What you are asked to do:
Whenever a line below includes the string "aromatic", show it.

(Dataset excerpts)
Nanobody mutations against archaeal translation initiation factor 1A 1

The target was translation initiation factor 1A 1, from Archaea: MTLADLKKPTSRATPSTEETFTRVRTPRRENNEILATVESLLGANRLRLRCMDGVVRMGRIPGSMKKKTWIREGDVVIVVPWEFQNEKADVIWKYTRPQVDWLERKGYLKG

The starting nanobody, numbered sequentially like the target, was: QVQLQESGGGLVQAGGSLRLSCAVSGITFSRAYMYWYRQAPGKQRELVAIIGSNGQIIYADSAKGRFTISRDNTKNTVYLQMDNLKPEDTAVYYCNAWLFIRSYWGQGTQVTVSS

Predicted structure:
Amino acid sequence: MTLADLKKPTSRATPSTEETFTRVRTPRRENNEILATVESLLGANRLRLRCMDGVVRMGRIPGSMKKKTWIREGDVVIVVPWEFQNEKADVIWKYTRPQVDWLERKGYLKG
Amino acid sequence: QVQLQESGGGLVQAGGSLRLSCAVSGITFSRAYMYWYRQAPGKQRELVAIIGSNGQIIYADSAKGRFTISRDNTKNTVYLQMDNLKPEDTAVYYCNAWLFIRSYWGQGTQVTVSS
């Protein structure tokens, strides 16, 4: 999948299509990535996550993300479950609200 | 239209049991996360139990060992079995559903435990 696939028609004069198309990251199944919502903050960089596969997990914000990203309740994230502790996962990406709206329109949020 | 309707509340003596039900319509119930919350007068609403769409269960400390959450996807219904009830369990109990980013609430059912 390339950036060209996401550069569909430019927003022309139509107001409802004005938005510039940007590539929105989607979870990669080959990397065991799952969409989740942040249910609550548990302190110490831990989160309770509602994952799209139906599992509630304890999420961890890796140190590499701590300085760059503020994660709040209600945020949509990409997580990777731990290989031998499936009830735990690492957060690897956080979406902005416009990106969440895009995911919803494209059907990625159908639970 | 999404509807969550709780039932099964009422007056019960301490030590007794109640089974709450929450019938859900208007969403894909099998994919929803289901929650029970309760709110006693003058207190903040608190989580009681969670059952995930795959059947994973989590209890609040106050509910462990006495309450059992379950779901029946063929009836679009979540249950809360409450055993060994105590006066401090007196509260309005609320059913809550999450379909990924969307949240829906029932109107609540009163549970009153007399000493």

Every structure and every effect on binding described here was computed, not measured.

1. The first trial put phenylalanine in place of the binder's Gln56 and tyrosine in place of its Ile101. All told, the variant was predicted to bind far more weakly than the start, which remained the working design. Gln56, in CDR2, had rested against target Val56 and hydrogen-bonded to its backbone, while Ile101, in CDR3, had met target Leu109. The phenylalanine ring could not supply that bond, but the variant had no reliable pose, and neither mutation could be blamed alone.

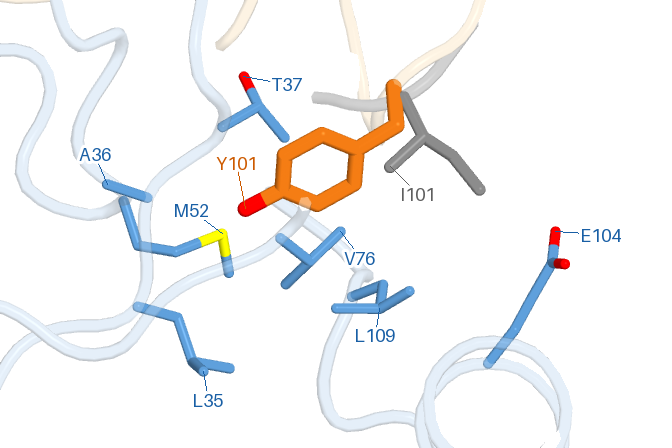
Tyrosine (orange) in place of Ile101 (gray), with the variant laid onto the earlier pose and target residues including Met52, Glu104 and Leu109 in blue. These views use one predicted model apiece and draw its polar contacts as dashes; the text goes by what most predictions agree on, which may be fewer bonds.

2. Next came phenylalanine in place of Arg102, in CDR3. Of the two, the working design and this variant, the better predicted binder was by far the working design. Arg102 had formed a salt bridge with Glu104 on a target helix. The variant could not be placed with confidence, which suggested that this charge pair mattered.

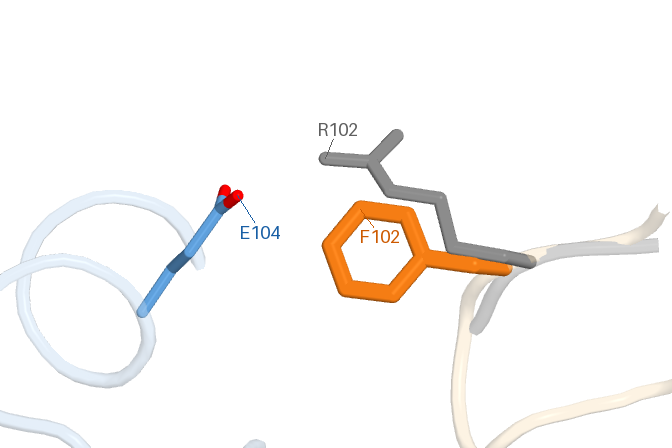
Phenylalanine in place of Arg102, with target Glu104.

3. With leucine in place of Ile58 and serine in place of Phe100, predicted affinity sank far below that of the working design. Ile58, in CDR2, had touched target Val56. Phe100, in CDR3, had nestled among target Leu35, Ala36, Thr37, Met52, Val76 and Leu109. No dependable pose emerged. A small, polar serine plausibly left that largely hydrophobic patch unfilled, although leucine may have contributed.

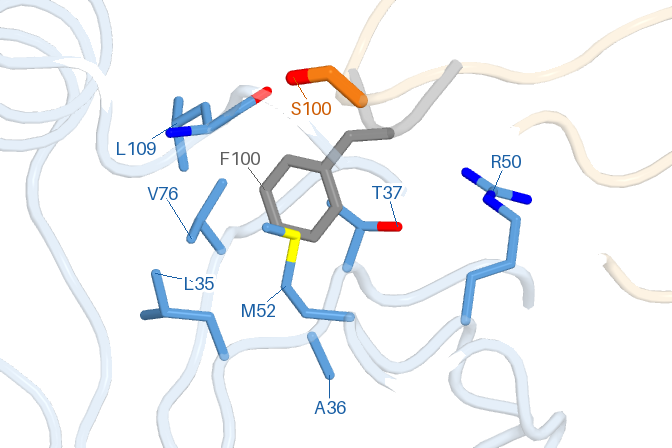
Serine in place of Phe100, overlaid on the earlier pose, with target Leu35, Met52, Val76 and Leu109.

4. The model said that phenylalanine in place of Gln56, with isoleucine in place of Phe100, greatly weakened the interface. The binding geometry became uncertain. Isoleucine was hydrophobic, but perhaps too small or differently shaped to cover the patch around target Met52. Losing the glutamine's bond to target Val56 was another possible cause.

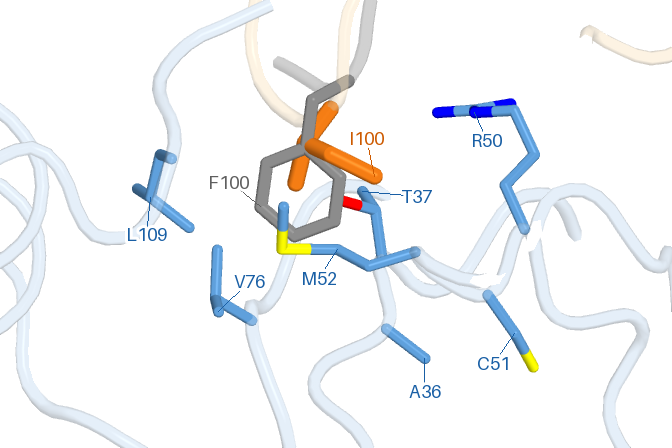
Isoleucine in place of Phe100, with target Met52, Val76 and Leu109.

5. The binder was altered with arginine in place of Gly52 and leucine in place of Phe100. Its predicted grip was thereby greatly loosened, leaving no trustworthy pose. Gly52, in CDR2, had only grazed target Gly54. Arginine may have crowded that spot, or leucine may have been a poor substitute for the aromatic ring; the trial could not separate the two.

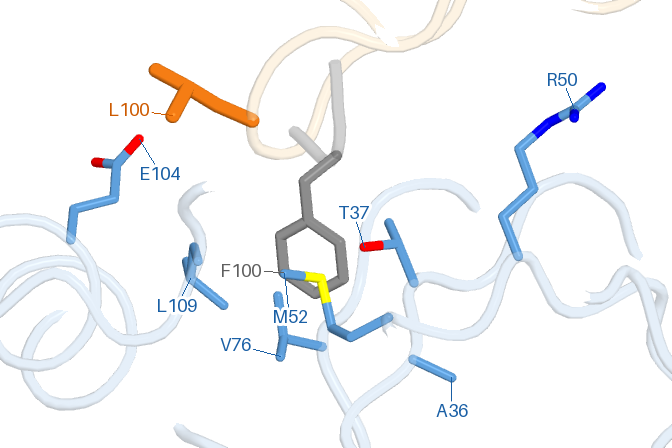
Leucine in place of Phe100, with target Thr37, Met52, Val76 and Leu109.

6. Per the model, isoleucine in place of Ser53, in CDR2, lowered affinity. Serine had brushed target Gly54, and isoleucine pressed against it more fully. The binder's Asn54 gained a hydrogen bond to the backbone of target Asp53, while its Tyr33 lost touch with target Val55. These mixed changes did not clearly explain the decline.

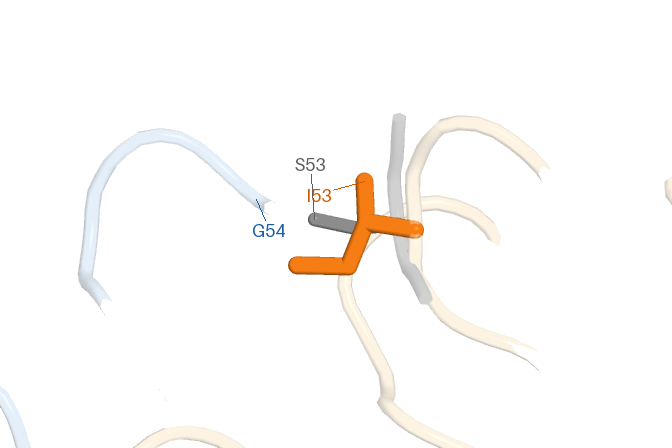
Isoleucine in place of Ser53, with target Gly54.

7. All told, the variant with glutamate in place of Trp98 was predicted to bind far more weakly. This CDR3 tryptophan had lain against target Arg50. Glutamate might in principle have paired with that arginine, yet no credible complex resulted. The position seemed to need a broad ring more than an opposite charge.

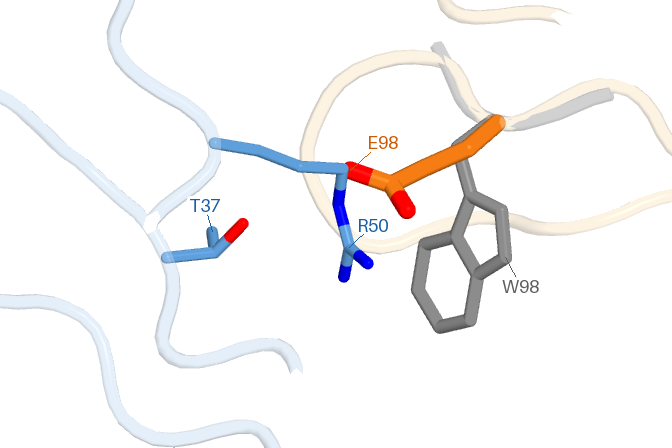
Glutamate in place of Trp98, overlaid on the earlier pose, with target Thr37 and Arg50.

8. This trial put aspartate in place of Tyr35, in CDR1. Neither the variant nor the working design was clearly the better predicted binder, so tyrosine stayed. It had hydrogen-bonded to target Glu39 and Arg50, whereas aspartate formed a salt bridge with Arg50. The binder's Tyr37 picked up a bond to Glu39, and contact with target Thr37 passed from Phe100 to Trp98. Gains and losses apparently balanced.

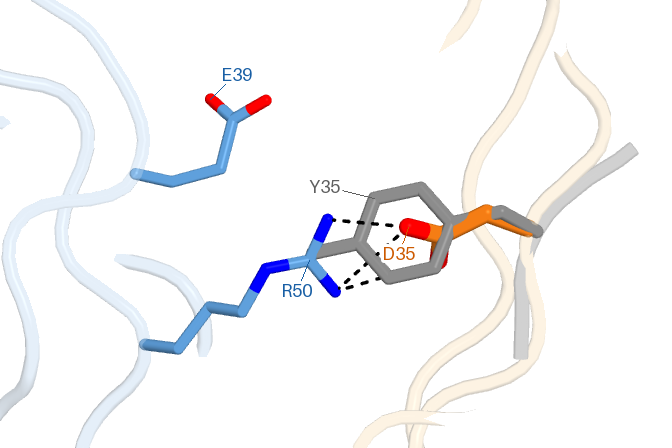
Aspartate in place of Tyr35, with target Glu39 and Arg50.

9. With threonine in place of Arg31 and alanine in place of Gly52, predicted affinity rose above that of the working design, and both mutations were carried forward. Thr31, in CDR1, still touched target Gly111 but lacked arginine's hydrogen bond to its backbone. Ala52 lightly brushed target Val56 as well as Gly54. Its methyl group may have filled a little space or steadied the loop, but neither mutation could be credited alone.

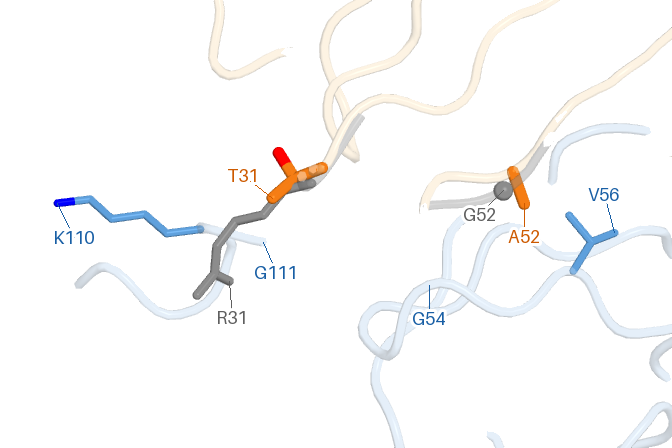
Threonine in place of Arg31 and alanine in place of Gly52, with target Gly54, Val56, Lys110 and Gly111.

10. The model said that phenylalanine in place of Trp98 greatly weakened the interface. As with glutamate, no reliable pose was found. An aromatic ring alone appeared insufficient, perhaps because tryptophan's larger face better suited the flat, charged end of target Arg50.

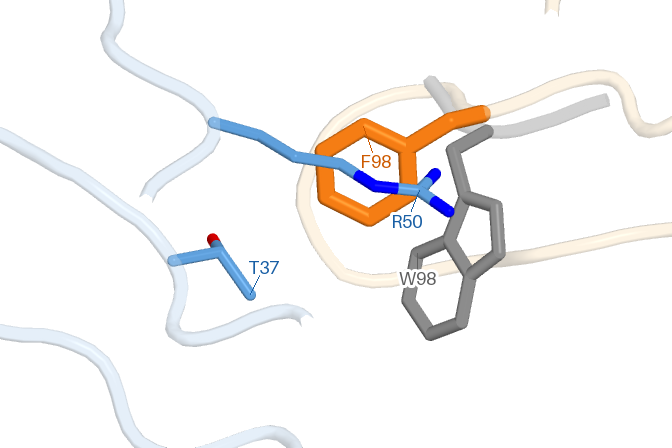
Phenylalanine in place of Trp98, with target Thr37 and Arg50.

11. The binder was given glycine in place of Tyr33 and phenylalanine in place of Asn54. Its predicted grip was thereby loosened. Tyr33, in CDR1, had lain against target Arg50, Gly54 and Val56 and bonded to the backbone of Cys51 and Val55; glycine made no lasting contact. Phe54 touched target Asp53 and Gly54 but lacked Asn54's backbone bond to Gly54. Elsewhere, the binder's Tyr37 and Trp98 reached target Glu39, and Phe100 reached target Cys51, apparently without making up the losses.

Completed exercise:
5. The binder was altered with arginine in place of Gly52 and leucine in place of Phe100. Its predicted grip was thereby greatly loosened, leaving no trustworthy pose. Gly52, in CDR2, had only grazed target Gly54. Arginine may have crowded that spot, or leucine may have been a poor substitute for the aromatic ring; the trial could not separate the two.
10. The model said that phenylalanine in place of Trp98 greatly weakened the interface. As with glutamate, no reliable pose was found. An aromatic ring alone appeared insufficient, perhaps because tryptophan's larger face better suited the flat, charged end of target Arg50.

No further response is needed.